Work required
Collect all lines containing the word "MSSSTTVSAELGLRLVVPGRPAVPLLAGLDYASDDPYAIRMTFYVGNDDPVEWIFARELLTVGIVRPVGDGDVRVGPGTDRILHISLSSPFGTALFEVPLAPLADFLHQTYRLVSAGHESEFVDIDVELENLLWPS" from the data.

Dataset items
%%
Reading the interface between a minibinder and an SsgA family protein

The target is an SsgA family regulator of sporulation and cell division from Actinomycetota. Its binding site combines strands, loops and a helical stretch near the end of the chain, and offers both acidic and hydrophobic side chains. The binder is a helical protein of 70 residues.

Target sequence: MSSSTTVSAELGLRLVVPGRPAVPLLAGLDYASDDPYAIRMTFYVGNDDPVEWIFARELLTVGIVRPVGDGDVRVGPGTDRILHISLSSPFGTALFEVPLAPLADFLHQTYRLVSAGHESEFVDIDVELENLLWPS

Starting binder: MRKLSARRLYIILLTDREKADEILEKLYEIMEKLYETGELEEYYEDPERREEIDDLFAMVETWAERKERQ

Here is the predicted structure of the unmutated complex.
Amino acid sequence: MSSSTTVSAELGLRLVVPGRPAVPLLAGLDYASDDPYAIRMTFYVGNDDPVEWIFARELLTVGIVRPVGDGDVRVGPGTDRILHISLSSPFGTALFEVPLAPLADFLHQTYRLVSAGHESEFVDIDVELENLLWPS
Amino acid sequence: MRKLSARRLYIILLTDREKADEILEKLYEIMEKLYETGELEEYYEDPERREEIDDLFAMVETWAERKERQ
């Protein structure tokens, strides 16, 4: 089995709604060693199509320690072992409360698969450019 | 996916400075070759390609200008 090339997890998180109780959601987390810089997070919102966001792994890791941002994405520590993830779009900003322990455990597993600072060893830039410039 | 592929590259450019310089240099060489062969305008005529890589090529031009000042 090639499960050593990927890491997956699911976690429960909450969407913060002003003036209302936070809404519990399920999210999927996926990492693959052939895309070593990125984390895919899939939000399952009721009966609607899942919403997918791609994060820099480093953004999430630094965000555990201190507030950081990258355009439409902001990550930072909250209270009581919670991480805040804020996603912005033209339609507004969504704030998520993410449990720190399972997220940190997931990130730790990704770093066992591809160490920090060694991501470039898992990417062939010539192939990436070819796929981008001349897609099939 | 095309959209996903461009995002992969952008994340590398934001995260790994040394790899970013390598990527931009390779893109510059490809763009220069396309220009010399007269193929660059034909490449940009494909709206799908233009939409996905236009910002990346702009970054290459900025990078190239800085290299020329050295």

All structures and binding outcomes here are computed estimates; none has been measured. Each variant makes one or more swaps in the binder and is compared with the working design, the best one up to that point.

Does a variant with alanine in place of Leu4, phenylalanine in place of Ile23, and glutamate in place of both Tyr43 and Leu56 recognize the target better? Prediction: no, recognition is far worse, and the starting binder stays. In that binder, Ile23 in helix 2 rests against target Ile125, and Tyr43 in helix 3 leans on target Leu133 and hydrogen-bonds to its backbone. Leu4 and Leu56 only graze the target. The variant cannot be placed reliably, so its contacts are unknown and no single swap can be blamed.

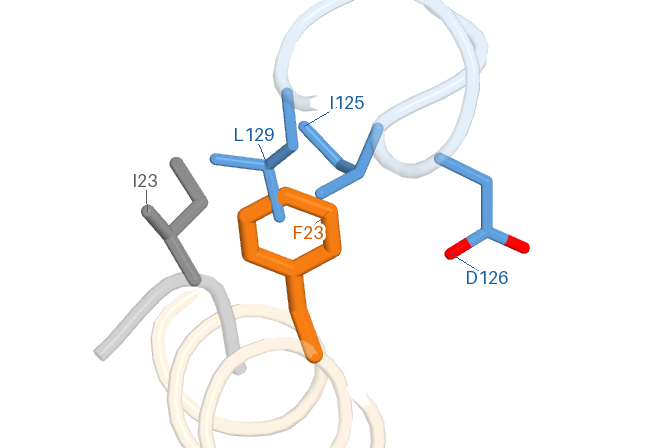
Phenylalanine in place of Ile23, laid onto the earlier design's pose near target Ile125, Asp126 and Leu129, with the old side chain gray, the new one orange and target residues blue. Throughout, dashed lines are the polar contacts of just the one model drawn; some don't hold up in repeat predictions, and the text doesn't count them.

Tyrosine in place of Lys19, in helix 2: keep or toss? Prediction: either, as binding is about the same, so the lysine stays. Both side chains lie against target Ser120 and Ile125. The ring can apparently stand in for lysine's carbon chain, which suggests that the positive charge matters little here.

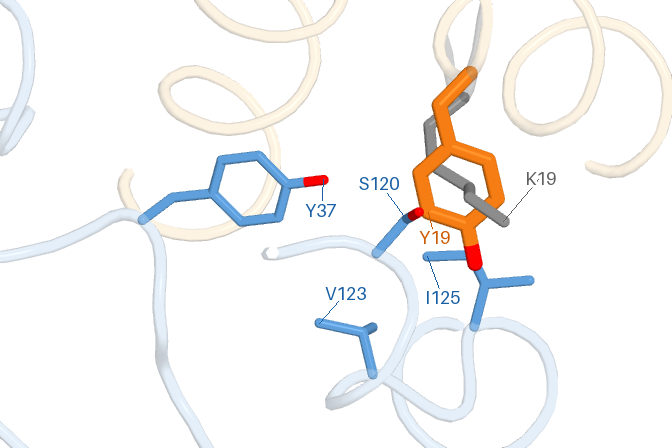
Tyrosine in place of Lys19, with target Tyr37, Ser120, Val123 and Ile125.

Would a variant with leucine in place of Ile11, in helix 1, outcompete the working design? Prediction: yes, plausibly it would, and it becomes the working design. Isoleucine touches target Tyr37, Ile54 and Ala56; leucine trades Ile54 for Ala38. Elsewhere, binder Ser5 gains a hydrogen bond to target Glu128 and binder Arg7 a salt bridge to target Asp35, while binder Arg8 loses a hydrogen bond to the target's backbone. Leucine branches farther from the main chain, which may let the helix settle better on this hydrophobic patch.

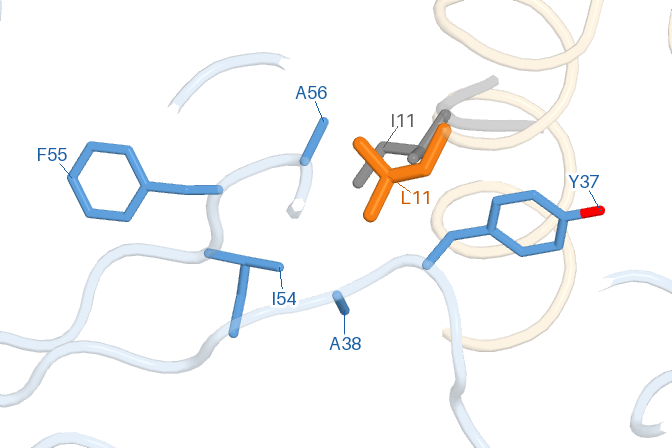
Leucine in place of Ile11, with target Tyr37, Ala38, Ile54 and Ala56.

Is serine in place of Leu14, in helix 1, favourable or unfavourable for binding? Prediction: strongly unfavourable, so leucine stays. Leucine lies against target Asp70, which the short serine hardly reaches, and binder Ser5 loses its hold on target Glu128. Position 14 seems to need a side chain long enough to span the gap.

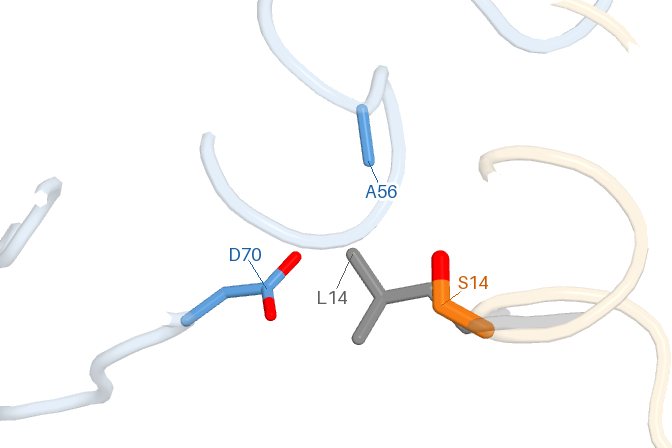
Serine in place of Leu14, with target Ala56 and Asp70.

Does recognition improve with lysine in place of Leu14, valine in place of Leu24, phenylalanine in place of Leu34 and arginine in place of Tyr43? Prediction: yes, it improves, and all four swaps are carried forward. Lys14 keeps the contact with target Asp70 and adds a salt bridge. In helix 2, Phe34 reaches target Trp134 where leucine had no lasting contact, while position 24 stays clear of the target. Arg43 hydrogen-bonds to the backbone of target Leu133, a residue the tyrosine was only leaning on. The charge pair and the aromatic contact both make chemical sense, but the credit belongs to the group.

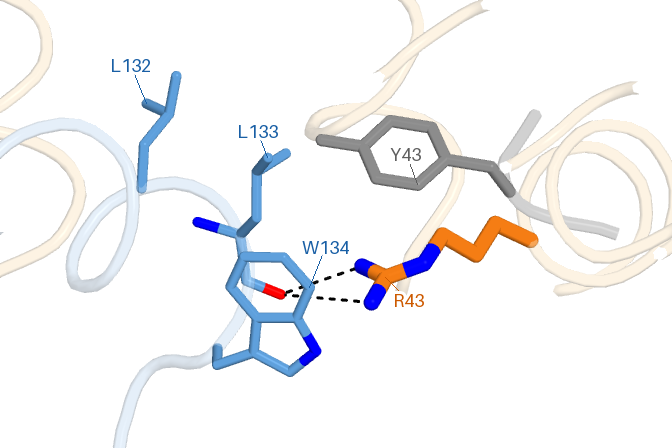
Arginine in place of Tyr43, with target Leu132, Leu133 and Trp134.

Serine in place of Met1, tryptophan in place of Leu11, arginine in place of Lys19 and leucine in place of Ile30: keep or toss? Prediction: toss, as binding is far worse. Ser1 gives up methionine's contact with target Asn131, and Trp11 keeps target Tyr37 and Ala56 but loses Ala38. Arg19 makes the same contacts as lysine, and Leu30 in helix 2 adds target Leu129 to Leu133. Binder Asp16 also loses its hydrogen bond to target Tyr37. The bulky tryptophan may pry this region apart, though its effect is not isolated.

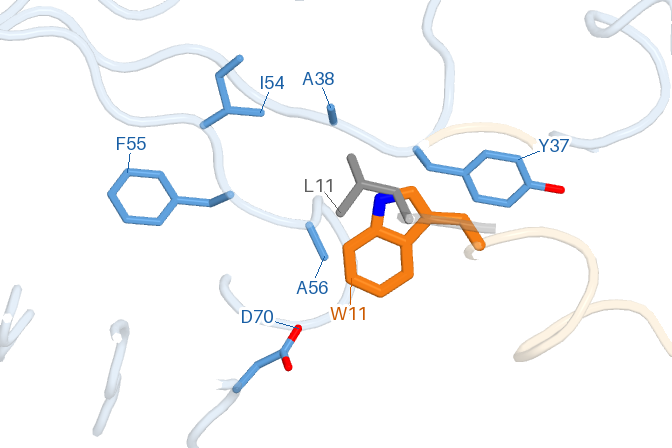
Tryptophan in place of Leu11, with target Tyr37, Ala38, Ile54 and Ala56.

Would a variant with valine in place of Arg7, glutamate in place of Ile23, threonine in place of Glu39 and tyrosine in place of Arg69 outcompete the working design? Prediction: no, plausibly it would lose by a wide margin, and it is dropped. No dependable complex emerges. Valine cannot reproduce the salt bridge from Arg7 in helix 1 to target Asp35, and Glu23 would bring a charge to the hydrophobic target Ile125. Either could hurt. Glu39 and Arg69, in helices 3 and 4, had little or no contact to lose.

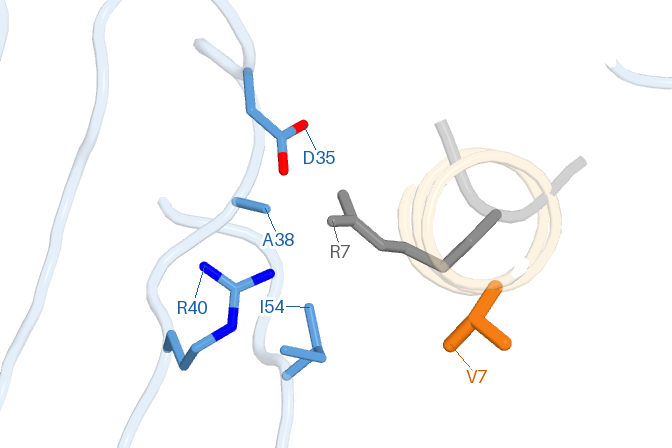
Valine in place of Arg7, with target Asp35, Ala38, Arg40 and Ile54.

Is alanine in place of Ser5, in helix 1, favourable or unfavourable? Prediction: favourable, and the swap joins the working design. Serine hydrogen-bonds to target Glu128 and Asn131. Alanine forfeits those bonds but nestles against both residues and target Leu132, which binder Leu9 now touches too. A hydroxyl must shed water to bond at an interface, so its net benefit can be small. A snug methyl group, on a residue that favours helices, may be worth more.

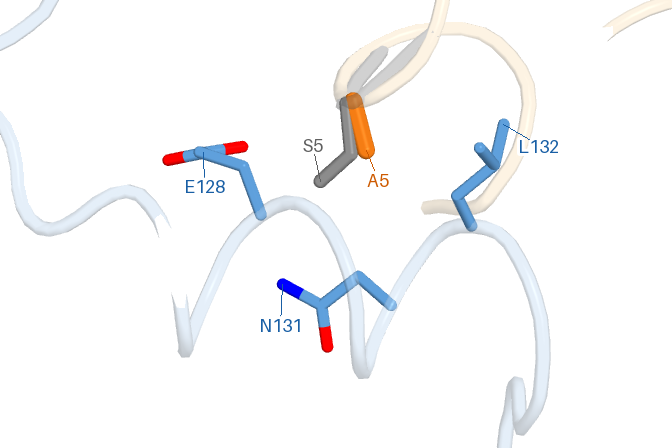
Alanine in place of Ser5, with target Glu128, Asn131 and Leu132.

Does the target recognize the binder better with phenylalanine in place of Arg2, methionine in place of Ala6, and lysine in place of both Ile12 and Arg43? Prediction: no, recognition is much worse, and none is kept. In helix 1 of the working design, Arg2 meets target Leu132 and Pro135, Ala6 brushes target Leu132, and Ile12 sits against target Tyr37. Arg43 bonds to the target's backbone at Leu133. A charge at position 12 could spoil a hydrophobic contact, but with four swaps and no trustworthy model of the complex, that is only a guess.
%%
Exercise result
Target sequence: MSSSTTVSAELGLRLVVPGRPAVPLLAGLDYASDDPYAIRMTFYVGNDDPVEWIFARELLTVGIVRPVGDGDVRVGPGTDRILHISLSSPFGTALFEVPLAPLADFLHQTYRLVSAGHESEFVDIDVELENLLWPS
Amino acid sequence: MSSSTTVSAELGLRLVVPGRPAVPLLAGLDYASDDPYAIRMTFYVGNDDPVEWIFARELLTVGIVRPVGDGDVRVGPGTDRILHISLSSPFGTALFEVPLAPLADFLHQTYRLVSAGHESEFVDIDVELENLLWPS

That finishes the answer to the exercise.